A/N:-
So the lyric in the last chapter was
This feeling's tearing me up from Shake It by Metro Station
Again thank you for all the lovely reviews.
Another hidden lyric.
It's longer than the ones in previous chapters so hopefully someone will find it this time.
Hint the artist has been linked to one of the actors in Twilight.
Hmm maybe I said too much
So I get the feeling (kinda like Alice) that you want to see more EPOV. Yes I'm aware it has been lacking – so I hope you enjoy a long awaited chapter full of EPOV.
R&R :)
Chapter 7 – The Meeting
EPOV
"Mom," I called as I walked towards the kitchen figuring that she would most likely be in there since she loves to cook.
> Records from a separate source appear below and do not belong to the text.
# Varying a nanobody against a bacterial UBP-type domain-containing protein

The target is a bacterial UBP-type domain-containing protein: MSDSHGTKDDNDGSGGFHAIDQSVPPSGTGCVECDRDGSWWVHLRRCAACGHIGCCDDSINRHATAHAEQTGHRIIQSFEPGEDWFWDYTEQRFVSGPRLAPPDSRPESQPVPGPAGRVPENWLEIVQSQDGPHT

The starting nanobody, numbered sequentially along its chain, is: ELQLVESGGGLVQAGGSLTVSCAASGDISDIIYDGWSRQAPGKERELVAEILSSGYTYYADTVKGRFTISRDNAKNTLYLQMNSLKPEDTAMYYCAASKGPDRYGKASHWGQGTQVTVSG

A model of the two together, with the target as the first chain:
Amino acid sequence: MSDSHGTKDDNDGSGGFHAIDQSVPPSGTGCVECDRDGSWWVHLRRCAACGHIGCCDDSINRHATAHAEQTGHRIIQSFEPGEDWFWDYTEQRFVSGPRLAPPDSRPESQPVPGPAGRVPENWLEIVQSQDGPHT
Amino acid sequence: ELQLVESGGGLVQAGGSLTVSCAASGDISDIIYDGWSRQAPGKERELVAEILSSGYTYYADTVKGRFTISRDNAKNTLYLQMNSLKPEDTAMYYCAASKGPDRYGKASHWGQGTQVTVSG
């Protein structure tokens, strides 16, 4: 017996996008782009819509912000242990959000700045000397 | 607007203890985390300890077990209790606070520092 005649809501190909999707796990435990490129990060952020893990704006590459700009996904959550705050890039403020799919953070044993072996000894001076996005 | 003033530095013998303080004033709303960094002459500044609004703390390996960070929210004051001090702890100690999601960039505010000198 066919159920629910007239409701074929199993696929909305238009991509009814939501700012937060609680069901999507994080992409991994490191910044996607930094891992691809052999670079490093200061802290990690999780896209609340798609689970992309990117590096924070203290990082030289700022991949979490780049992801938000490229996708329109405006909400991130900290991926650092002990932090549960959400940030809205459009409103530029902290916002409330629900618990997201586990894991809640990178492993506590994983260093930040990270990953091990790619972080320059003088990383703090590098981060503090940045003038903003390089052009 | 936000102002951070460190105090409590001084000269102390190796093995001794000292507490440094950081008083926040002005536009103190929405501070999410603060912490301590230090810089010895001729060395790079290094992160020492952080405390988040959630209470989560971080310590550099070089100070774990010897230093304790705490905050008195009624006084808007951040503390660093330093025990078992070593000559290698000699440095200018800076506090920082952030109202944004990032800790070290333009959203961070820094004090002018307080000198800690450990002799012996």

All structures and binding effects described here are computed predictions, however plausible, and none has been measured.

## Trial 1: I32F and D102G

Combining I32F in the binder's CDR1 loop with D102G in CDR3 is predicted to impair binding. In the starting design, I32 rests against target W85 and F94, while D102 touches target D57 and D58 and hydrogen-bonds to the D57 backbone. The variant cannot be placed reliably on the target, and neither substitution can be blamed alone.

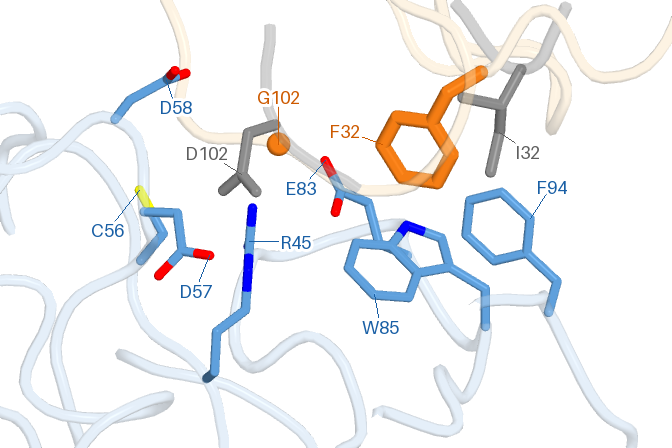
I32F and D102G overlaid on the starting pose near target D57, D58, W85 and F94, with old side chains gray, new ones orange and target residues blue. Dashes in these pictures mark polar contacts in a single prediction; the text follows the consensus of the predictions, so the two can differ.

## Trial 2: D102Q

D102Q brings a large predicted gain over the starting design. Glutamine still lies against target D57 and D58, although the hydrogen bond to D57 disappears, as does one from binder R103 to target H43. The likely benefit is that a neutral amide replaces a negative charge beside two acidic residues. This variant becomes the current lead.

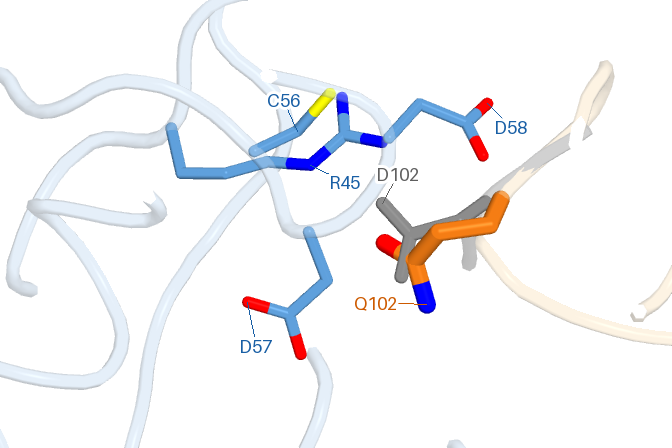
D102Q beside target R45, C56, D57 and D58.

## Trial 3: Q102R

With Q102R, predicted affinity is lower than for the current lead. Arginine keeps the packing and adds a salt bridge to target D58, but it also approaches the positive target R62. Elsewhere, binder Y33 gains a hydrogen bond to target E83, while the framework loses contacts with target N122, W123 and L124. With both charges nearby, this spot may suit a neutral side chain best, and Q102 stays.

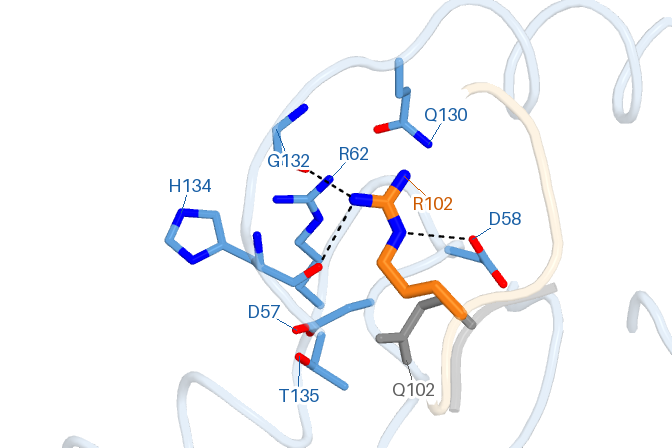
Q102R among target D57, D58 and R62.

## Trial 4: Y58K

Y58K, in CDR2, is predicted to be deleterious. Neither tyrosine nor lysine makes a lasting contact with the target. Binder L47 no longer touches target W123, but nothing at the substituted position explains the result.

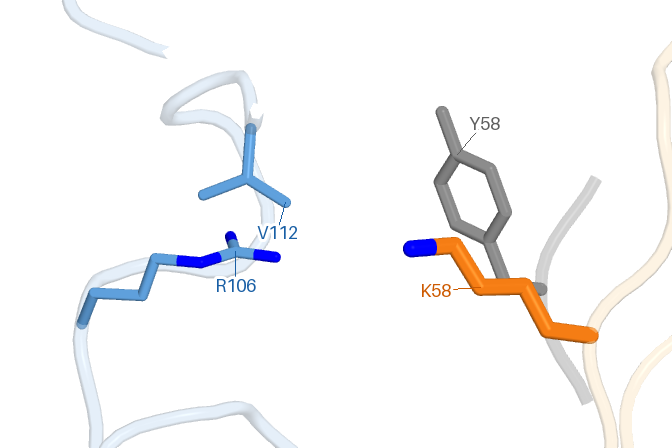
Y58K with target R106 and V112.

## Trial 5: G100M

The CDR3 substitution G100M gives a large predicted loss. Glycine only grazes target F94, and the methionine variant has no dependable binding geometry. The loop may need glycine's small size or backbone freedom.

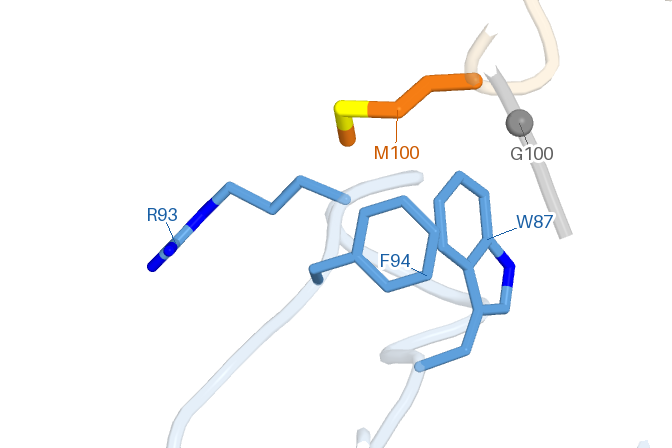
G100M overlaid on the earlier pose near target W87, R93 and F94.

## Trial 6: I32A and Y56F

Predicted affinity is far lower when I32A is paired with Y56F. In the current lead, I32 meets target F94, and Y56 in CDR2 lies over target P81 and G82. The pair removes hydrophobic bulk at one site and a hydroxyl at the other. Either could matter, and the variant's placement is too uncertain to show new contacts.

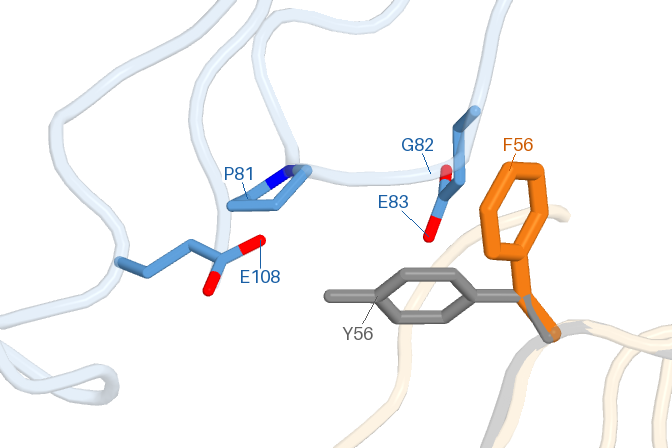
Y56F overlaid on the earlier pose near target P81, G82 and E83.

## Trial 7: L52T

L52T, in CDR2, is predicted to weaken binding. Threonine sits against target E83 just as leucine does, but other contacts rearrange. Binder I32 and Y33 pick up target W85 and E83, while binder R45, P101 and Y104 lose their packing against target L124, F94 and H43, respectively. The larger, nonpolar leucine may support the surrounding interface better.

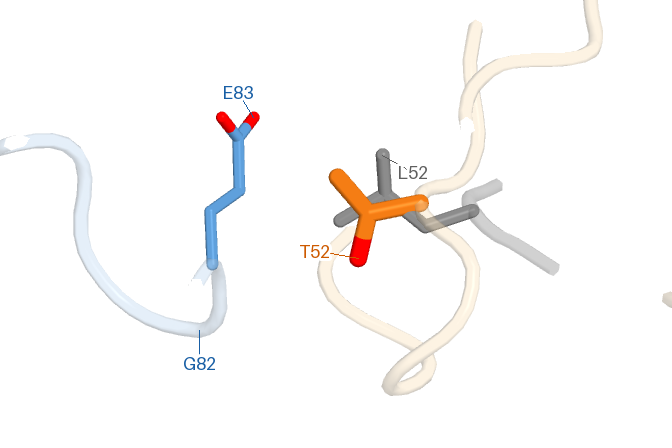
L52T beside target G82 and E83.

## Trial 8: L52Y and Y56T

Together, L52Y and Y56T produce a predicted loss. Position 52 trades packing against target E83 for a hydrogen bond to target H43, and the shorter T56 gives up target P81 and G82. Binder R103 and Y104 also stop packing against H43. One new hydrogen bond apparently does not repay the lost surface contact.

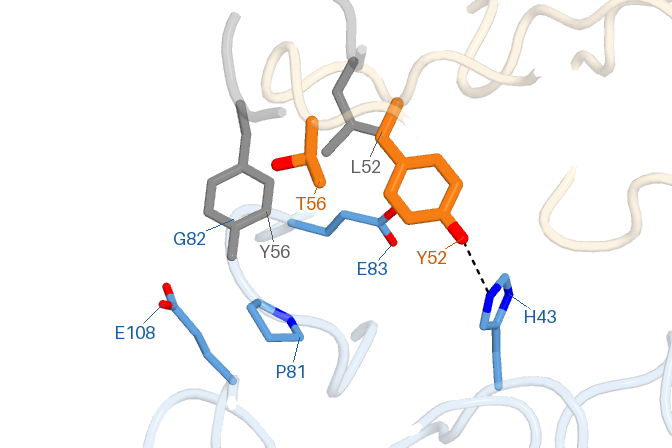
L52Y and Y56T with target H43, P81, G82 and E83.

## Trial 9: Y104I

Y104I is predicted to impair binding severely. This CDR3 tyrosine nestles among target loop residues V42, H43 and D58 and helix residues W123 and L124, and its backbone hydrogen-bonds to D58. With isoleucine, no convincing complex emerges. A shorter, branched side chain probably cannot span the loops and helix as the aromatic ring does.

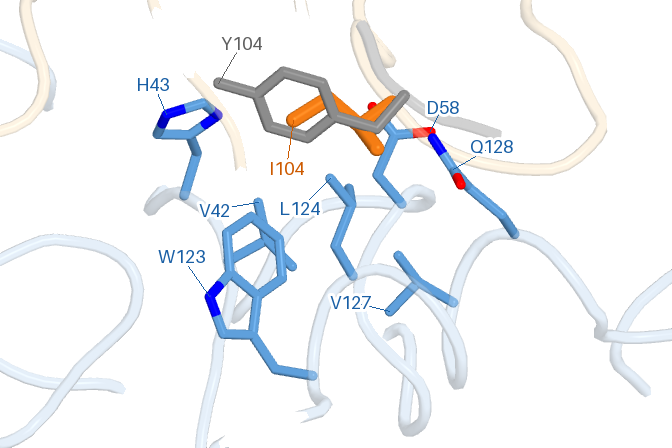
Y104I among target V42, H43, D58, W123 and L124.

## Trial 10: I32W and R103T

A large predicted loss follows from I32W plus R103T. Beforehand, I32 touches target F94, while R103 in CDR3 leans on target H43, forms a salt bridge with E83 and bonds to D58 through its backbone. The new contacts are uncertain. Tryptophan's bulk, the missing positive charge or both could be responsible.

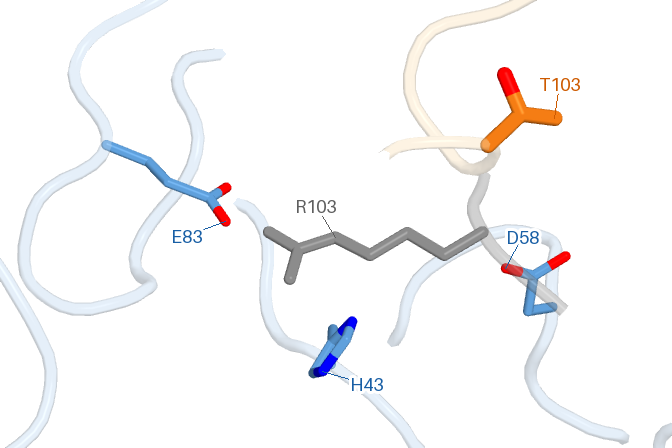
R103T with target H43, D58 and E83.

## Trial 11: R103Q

But instead of finding my mom there I found Bella there minus the dick head.
"Bella, hi," I said. Even though I had seen her only a matter of hours ago I still couldn't get over how beautiful she was now. It's not that she wasn't beautiful before, but now she was just wow. She literally took my breath away.
The one thing that caught my attention aside from the lack of the shit head, was the lack of ring on her left hand. My insides did a little dance and I mentally kicked myself because I was feeling extremely giddy like a little girl on Christmas day after getting a new Barbie doll or some shit like that.
She turned her head to look at me. "Edward, I didn't expect to see you here," she said quietly and the look on her face told me she was ready to rip someone's head off, tear them to pieces and burn them. I really hope that someone wasn't me.
"Yeah I came round to see mom. Is she here?" I asked still standing awkwardly at the entrance to the kitchen.
"Esme and Alice took Sophie to the zoo and much to my dismay shopping. I swear they're going to spoil her to death. Alice has already turned our daughter into a shopping addict already." Bella said and I absolutely loved how she said our daughter. I really liked the sound of that. "Anyways they won't be back for a few hours."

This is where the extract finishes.